Power Consumption, Continued

This measurement is taken when Windows is sitting idle after it has finished booting and loading the drivers. Again the Radeon 9800XT is slightly more power hungry than the GeForce 6800 Ultra. The GeForce FX 5950 Ultra is much less demanding than either of these cards, though.

These values represent the maximum power draw that we measured in the different Game Tests in 3DMark 2003 at different resolutions and quality settings (FSAA, anisotropic filtering). The requirements seem to vary from game to game, but at the same time, ATi and NVIDIA cards also seem to respond to the games differently. In FarCry, for example, the cards need much less juice than in 3DMark 2003. And while the power requirements of the NVIDIA cards spike in Game Test 4, the Radeon 9800XT appetite for electricity is most pronounced in Game Test 1.

Basically, ATi’s Radeon 9800XT and NVIDIA’s GeForce FX 5950 have very similar power requirements, although the ATi card proves to be just a touch more economical. The GeForce 6800 Ultra, on the other hand, obviously enjoys taking a good swig from the power socket, but less than one might originally expect upon seeing the dual aux power connectors. In the end, the new card draws about 24 Watts more than its predecessor. Adjusted for the 69% efficiency of our power supply unit, that would make it 17 Watts more than the GeForce FX 5950, even though the new card uses more power-efficient GDDR3 memory.

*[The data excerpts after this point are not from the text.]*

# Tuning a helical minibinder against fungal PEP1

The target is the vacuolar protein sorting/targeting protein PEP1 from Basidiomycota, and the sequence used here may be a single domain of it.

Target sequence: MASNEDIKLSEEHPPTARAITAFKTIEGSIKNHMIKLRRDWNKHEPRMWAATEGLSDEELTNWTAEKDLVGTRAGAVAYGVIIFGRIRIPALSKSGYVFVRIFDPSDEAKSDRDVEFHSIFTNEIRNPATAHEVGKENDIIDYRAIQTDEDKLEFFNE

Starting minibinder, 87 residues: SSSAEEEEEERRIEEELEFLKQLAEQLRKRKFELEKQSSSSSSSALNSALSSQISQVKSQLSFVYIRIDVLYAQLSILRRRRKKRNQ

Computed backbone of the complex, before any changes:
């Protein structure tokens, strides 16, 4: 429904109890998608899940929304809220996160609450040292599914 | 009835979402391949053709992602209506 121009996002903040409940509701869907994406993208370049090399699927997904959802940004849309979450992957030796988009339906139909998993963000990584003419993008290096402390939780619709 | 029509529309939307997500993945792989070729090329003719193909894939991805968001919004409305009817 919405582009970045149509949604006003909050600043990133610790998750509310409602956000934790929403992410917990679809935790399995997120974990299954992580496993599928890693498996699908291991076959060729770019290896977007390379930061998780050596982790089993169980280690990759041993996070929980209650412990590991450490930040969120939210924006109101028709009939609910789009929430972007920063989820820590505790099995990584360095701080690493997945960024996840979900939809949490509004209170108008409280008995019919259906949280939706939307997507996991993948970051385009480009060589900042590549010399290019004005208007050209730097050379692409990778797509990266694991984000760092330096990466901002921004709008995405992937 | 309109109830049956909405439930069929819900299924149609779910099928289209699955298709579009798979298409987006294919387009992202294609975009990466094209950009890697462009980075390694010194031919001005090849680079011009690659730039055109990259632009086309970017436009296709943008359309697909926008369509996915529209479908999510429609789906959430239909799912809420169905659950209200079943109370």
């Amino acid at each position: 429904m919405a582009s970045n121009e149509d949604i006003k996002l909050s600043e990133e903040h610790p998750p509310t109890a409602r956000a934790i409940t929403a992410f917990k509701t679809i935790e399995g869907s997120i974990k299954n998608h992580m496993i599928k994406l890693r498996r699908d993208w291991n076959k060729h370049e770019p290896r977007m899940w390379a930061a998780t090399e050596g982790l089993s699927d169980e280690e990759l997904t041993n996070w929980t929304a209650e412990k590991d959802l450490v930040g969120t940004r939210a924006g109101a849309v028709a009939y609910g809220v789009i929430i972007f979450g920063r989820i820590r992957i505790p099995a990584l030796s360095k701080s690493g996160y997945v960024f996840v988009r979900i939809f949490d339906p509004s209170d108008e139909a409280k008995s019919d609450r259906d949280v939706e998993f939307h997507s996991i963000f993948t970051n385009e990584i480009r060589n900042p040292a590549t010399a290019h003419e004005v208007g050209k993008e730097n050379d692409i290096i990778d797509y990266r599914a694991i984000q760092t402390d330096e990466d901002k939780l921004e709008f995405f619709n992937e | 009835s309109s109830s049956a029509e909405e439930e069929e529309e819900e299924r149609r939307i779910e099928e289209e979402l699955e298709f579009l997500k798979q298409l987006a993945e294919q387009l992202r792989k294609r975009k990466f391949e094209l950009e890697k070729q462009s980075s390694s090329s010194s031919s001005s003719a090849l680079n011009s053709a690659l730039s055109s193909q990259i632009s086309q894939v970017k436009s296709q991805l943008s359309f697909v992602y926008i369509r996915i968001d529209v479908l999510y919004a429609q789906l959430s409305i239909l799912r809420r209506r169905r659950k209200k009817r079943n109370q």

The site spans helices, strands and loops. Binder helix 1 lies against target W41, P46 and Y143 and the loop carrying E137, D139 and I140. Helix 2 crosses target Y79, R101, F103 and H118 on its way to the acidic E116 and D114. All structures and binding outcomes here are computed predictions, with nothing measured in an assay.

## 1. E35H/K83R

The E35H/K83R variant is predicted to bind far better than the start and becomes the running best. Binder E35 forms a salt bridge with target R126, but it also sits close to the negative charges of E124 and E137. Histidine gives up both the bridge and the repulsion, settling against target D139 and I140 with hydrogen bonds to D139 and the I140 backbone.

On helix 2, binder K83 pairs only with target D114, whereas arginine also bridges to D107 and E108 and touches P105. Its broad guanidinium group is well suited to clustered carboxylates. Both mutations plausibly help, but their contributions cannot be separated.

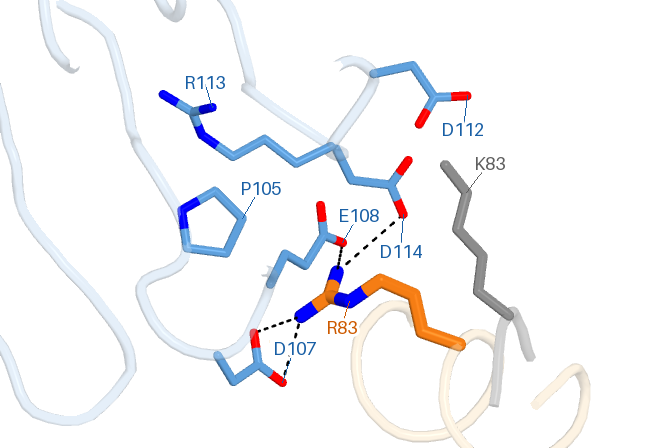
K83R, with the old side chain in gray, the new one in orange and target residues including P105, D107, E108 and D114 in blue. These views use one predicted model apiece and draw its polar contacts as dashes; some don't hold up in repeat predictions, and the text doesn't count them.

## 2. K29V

We can also extrapolate the power requirements of the remaining cards from these numbers. Assuming that NVIDIA’s quoted maximum power draw of 110 Watts for the 6800 Ultra is correct. Let’s also assume that we reached that worst-case scenario during our tests. That would mean that the Radeon 9800XT has a maximum power requirement of about 91,5 Watts, while the FX 5950 needs 93,5 Watts.

Note : The numbers quoted here can not be directly compared with the numbers from our previous article . In this test, we used a different motherboard, which alone would change the results. Additionally, we had to adjust the power supply of our review system, as it was running 5% below spec, since the control panel featuring the PSU voltage regulation wasn’t attached (Antec specific issue).